Raised primarily by her grandmother, Woods said that she learned everything from her and her close neighbors in D.C.
“My Grandmother was basically like my mother…I learned a lot from her, I learned a lot on my own,” Woods said. “The only thing I would have changed was if my mother had been around,” she continued.
Nicknamed ”Shorty” since her successful high school basketball days, Woods blazed a trail of athletic success in basketball and softball. After junior high school, Anacostia and Durham High Schools fought to get her on their teams. She first went to Anacostia, then transferred a year later to Durham.
“The coach at Anacostia worked me real hard and I learned a lot, but he had me high when I needed to be low and he just wouldn’t listen,” she said. “Me and him didn’t get along real well at all.”
At Durham, Shorty found her stride. Over three years she amassed eight trophies — two of them MVP honors — in softball, basketball and track. She took a basketball scholarship to St. Paul’s College, a small community college in Lawrenceville, Virginia.
But soon afterwards — athletic disaster. Shorty tore ligaments in her knee after falling down awkwardly in practice. The college revoked her scholarship, forcing her to leave before finishing her associates degree.
Always one with grand dreams, her knee injury was her first major setback.
“I had always wanted to play basketball professionally, but you know, with the injury I just didn’t have the money to try and ride it out.”
Shorty quickly moved onto her next goal — opening her own restaurant.
Enrolling at ATI, a technical college in Virginia, she received an associate’s degree in the culinary arts. Since then, she has been trying to save money to pursue that vision.
Once out of school, Woods began looking for odd jobs. A temp agency assigned her to work at AU, and after a week spent cooking in the Tavern, the university offered her a job. She jumped at the chance.
“When the temp agency sent me here I never thought that I would be working here three years from now,” she said.
She has worked in several on-campus eating establishments, including the Tavern, the Terrace Dining Room and now Chick-fil-A, which is the one she likes best.

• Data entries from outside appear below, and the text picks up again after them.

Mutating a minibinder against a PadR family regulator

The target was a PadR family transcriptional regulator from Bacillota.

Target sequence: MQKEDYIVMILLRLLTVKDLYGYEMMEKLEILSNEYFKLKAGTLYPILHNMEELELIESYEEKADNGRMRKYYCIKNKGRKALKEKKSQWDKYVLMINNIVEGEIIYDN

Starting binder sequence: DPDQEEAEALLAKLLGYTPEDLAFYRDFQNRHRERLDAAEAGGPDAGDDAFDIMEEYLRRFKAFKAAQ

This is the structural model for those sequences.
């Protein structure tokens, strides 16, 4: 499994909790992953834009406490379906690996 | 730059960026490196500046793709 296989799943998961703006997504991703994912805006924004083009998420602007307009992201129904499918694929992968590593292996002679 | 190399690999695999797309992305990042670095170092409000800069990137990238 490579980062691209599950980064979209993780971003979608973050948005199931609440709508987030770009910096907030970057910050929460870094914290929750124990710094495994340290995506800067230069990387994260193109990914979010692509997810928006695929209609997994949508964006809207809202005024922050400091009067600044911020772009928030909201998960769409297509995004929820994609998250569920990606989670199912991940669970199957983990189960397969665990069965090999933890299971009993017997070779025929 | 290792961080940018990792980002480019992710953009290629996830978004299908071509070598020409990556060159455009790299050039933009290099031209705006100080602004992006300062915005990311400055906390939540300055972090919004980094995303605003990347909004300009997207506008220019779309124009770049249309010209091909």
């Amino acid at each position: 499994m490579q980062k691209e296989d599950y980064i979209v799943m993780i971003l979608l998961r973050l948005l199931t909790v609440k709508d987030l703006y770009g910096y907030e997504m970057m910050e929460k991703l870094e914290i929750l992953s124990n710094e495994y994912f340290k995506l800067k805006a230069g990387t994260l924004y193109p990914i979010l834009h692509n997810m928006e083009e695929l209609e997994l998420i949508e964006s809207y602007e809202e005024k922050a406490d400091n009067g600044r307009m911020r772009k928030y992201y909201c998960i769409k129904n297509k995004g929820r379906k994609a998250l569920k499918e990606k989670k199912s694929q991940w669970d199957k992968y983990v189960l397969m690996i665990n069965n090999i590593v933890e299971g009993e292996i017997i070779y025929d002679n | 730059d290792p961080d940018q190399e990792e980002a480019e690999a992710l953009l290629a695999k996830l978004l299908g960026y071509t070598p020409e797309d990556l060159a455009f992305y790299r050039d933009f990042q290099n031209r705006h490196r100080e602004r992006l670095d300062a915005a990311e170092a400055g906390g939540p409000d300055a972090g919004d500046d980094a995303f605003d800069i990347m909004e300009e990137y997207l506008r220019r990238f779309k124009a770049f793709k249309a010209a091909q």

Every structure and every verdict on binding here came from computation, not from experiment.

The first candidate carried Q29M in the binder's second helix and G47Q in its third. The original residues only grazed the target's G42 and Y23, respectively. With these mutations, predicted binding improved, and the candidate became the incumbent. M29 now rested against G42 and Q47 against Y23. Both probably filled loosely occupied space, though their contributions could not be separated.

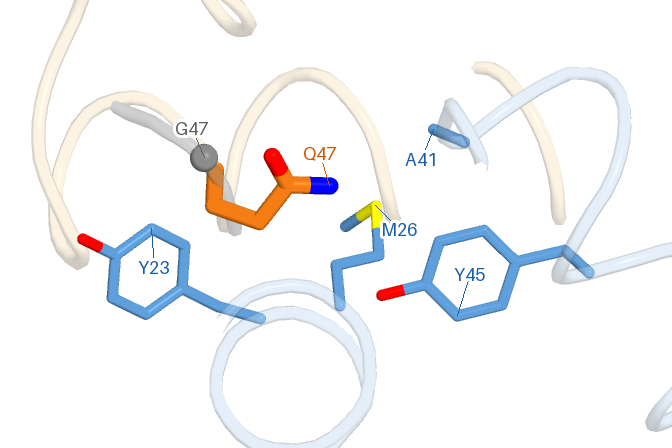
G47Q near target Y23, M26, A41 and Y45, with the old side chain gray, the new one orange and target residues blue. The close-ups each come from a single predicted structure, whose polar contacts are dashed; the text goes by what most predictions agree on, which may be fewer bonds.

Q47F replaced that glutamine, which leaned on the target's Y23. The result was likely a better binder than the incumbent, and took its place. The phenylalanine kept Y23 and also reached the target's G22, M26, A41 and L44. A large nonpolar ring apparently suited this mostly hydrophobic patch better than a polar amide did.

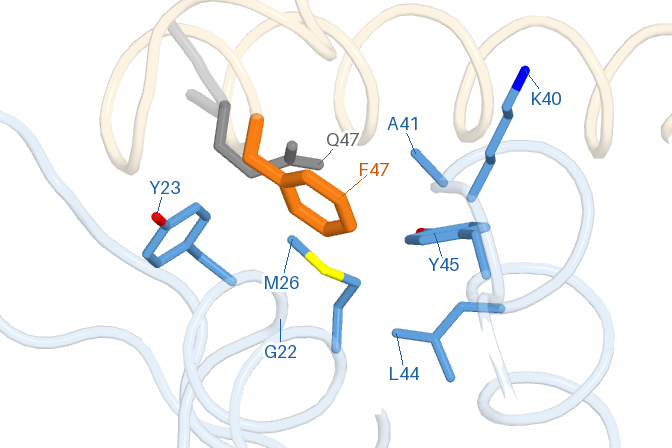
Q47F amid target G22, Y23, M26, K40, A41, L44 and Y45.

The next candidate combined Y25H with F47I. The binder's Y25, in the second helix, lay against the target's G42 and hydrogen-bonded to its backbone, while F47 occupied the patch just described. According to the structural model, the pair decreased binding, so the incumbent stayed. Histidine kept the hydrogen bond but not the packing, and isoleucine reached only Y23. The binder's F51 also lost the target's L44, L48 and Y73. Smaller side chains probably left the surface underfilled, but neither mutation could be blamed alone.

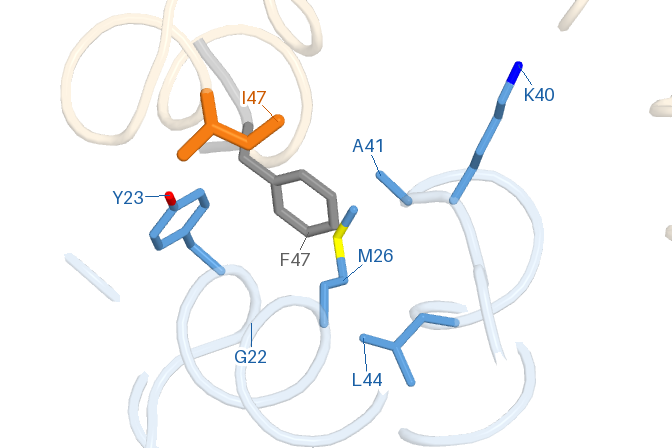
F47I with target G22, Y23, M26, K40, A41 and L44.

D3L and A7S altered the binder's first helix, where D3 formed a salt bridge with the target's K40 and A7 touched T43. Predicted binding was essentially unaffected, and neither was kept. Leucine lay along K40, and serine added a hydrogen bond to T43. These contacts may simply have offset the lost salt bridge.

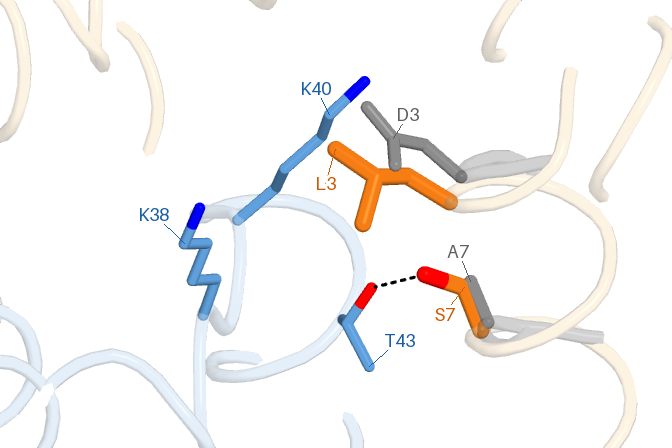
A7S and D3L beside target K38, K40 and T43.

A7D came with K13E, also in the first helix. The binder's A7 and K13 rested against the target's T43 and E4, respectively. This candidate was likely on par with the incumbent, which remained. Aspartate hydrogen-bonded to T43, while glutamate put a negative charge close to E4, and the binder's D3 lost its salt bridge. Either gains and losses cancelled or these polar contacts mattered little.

“I get to work in the back by myself and just cook by myself, that’s the way I like it,” Shorty said.
To capitalize on her skills as a chef, Woods started a small, unofficial catering business called Shorty’s Catering, which provides lunches to newspaper offices in Baltimore and downtown Washington, D.C. The money isn’t great, but every little bit puts Shorty closer towards her goal of opening a unique restaurant.
“All the money I get from the dinners that I’m selling I’m putting to the side to open up something small that I can work out of,” Woods said.
“I was thinking about doing something different, you know jazzing it up, like having an open-mic night or something. I don’t want it to be like any other place,” she said.
“It would be standard American stuff, wings, burgers but real good,” Shorty said.
Funding, she said, could also come from grants and loans.
“I’ve been trying to get all the things I’ll need to open a place up,” she said.
Until then, Shorty will continue cooking chicken sandwiches for college kids. But, in the meantime, she’ll also be working on her dream.